> _What to do_:
List each line of the data that holds the string "MELEALRSIYEGDESFRELSPVSFQYRIGENGDPKAFLIEISWTETYPQTPPILSMNAFFNNTISSAVKQSILAKLQEAVEANLGTAMTYTLFEYAKDNKEQF", please.

> _Records to use_:

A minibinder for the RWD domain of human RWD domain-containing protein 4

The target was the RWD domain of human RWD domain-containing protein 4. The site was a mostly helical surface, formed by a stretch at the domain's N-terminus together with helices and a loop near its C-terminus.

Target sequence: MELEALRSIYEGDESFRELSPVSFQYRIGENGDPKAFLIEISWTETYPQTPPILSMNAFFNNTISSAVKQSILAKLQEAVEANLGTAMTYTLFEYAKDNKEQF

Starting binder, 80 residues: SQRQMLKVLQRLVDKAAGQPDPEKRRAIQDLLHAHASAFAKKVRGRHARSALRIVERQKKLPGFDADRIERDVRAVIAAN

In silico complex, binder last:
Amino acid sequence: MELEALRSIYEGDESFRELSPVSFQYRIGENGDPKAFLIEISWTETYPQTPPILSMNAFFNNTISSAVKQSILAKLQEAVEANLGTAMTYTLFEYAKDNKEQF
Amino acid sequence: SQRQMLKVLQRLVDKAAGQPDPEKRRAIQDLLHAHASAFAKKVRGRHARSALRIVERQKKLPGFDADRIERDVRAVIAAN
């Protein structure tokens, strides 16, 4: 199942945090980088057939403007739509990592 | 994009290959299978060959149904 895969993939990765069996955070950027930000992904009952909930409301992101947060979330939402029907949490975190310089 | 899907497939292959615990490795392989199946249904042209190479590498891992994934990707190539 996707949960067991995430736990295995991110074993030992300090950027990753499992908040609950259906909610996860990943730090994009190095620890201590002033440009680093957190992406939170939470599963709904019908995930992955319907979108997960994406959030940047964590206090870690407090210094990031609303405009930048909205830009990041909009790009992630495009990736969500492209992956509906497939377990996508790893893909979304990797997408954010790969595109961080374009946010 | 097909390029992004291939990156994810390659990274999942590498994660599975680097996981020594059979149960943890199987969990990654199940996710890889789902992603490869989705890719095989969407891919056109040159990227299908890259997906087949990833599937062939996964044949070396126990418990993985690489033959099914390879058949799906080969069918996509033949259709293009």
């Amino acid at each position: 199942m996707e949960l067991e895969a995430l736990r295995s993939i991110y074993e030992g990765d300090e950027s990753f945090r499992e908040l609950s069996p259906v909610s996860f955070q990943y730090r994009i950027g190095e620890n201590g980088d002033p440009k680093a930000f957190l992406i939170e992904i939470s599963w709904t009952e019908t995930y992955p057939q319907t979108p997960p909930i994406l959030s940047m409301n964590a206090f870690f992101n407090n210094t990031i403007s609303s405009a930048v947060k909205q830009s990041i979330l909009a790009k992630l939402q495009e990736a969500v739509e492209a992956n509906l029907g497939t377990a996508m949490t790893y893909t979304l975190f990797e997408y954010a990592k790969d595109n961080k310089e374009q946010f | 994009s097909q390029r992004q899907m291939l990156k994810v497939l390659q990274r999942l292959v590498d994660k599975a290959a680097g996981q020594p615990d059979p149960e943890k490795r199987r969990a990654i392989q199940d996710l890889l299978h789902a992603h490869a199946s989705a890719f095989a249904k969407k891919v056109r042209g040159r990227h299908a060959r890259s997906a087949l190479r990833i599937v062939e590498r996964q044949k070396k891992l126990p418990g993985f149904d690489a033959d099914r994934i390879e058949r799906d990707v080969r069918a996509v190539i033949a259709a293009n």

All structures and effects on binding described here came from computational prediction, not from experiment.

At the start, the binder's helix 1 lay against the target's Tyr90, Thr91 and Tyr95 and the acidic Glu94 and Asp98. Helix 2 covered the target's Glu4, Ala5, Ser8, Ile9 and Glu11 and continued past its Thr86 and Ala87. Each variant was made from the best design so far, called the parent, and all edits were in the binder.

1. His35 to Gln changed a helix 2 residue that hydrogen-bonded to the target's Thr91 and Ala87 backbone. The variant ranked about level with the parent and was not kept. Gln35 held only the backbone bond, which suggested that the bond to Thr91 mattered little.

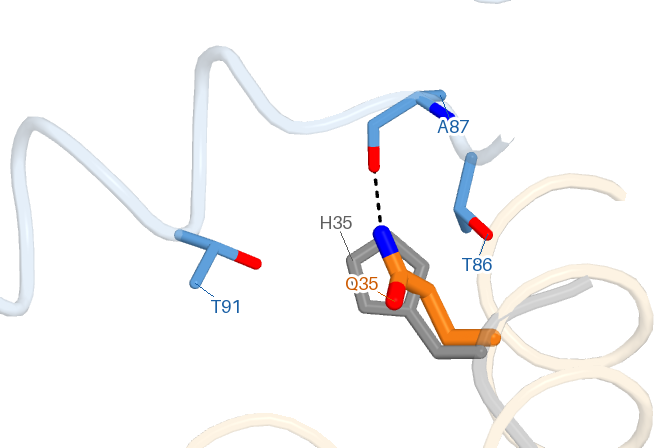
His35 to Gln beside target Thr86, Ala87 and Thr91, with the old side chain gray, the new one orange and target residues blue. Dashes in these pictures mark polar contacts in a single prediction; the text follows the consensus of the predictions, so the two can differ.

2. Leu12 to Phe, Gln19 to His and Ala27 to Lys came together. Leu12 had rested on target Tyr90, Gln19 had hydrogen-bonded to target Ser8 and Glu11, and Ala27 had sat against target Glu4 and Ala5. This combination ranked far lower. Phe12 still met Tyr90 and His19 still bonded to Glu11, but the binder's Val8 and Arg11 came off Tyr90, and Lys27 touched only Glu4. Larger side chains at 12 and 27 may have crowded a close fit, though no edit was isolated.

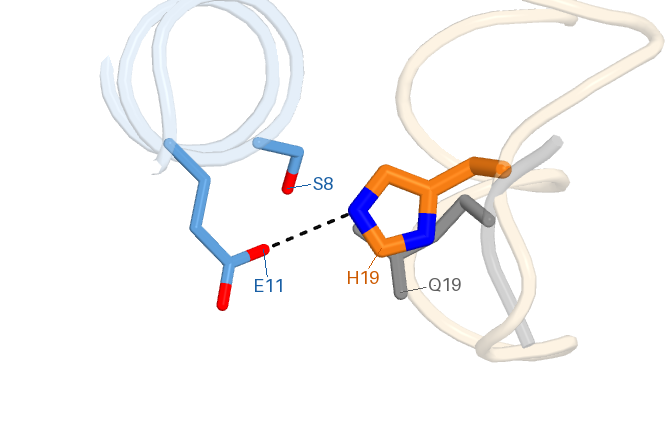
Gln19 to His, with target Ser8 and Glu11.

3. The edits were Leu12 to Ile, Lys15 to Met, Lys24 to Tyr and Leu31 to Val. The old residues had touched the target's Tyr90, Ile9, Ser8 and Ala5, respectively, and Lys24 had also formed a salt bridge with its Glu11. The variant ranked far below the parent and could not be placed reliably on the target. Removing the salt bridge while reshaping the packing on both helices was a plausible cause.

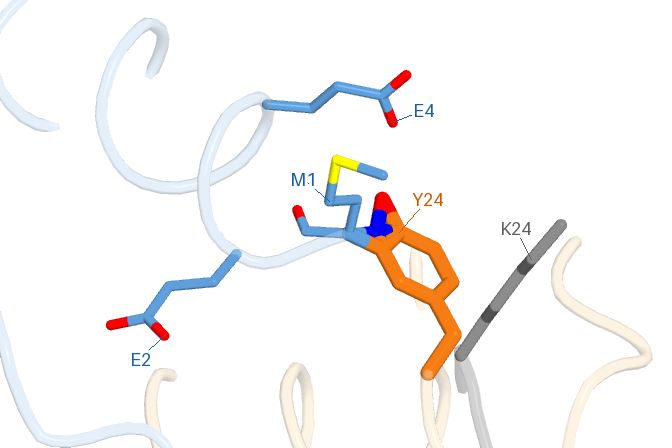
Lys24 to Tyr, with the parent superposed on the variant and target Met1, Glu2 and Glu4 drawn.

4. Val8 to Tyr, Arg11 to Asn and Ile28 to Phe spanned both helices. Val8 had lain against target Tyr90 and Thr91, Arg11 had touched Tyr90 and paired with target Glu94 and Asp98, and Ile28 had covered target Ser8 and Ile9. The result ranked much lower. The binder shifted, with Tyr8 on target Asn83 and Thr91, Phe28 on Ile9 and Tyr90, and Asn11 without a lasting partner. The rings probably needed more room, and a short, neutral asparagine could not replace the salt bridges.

> _Result_:
Target sequence: MELEALRSIYEGDESFRELSPVSFQYRIGENGDPKAFLIEISWTETYPQTPPILSMNAFFNNTISSAVKQSILAKLQEAVEANLGTAMTYTLFEYAKDNKEQF
Amino acid sequence: MELEALRSIYEGDESFRELSPVSFQYRIGENGDPKAFLIEISWTETYPQTPPILSMNAFFNNTISSAVKQSILAKLQEAVEANLGTAMTYTLFEYAKDNKEQF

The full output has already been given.